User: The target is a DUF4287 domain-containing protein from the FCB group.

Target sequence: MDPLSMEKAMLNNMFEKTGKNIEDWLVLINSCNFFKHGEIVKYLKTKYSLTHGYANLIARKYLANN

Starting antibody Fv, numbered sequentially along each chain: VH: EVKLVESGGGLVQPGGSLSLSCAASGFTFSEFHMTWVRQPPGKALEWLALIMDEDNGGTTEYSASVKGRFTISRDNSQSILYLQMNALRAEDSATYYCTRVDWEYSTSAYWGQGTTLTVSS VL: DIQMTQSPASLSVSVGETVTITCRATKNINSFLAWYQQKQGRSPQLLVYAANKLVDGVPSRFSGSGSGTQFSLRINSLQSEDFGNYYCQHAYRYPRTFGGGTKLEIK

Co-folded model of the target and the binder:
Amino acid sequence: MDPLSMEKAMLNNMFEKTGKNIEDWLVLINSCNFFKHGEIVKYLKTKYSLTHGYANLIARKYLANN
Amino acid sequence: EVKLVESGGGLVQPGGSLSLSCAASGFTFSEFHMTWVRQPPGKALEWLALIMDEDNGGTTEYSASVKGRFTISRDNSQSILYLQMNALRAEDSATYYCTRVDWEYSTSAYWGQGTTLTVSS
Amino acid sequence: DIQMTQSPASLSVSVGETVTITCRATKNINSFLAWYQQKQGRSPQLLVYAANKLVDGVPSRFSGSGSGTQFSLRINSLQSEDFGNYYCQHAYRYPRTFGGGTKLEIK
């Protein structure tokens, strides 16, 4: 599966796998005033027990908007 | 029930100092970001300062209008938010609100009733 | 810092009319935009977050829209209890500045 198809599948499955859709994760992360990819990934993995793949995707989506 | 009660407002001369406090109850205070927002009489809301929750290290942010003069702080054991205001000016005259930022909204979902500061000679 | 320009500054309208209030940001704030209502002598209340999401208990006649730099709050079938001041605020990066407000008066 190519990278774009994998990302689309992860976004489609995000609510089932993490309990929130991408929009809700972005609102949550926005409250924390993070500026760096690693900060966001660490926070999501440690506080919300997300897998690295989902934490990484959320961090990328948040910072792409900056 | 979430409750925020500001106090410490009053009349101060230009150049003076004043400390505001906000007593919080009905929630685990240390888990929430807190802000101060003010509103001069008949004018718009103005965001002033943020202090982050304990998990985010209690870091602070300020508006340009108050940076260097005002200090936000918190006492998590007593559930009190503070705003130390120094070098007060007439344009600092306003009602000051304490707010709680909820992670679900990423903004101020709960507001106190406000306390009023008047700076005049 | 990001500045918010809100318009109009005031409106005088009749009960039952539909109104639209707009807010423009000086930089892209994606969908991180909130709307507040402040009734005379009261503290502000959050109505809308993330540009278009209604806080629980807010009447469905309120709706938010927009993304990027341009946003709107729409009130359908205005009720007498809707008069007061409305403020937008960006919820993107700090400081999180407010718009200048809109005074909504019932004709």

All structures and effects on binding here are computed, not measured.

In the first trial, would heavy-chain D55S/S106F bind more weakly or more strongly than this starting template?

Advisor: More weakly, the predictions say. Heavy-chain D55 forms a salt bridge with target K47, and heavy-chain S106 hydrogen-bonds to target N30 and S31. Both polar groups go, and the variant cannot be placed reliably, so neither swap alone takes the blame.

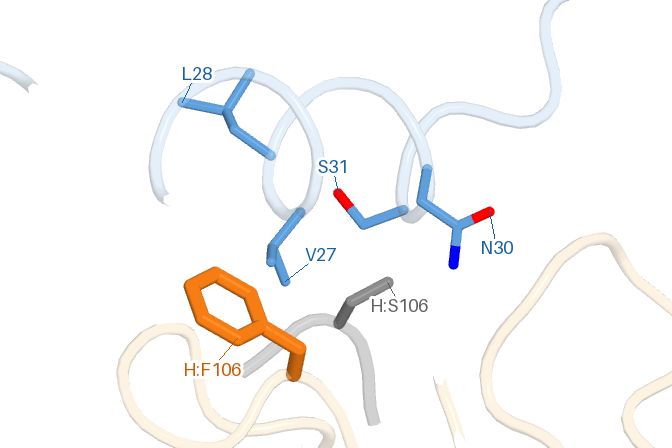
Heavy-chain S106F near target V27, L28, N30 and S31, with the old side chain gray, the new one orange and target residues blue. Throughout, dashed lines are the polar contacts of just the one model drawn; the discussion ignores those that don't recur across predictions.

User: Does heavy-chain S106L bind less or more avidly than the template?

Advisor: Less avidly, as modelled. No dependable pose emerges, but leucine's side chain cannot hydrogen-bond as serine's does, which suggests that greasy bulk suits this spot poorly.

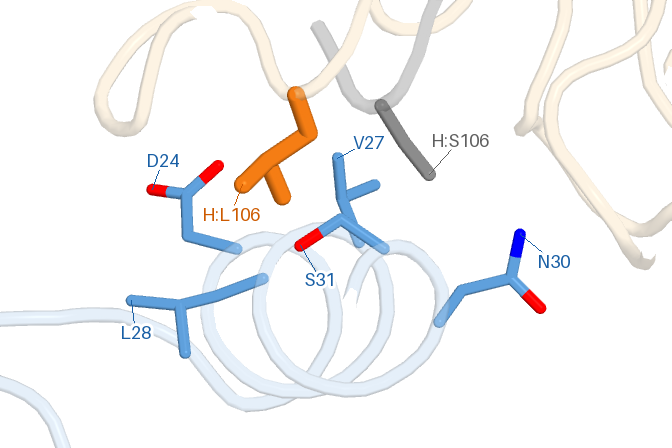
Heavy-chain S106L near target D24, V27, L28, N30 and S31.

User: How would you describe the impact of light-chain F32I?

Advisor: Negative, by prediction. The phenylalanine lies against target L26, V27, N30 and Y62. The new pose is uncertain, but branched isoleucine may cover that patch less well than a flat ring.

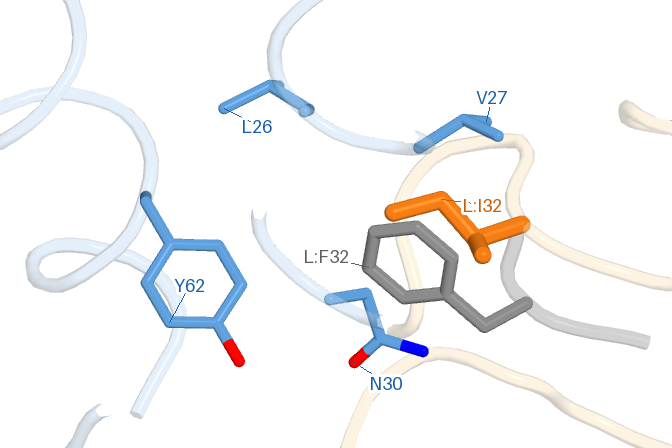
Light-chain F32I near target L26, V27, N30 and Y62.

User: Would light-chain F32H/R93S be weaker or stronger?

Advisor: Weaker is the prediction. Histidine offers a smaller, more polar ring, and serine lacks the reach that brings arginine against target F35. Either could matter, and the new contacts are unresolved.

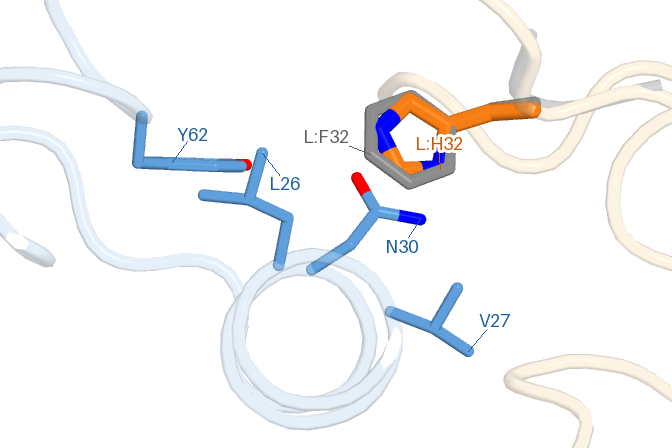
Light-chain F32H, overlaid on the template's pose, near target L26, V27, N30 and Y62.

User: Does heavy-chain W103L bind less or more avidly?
━━━━━━━━
→ What you need to do
Leave out the images and write out the lines above exactly, from the one with "Advisor: More weakly, the" up to and including the one with "Advisor: Weaker is".

→ Result
Advisor: More weakly, the predictions say. Heavy-chain D55 forms a salt bridge with target K47, and heavy-chain S106 hydrogen-bonds to target N30 and S31. Both polar groups go, and the variant cannot be placed reliably, so neither swap alone takes the blame.

Heavy-chain S106F near target V27, L28, N30 and S31, with the old side chain gray, the new one orange and target residues blue. Throughout, dashed lines are the polar contacts of just the one model drawn; the discussion ignores those that don't recur across predictions.

User: Does heavy-chain S106L bind less or more avidly than the template?

Advisor: Less avidly, as modelled. No dependable pose emerges, but leucine's side chain cannot hydrogen-bond as serine's does, which suggests that greasy bulk suits this spot poorly.

Heavy-chain S106L near target D24, V27, L28, N30 and S31.

User: How would you describe the impact of light-chain F32I?

Advisor: Negative, by prediction. The phenylalanine lies against target L26, V27, N30 and Y62. The new pose is uncertain, but branched isoleucine may cover that patch less well than a flat ring.

Light-chain F32I near target L26, V27, N30 and Y62.

User: Would light-chain F32H/R93S be weaker or stronger?

Advisor: Weaker is the prediction. Histidine offers a smaller, more polar ring, and serine lacks the reach that brings arginine against target F35. Either could matter, and the new contacts are unresolved.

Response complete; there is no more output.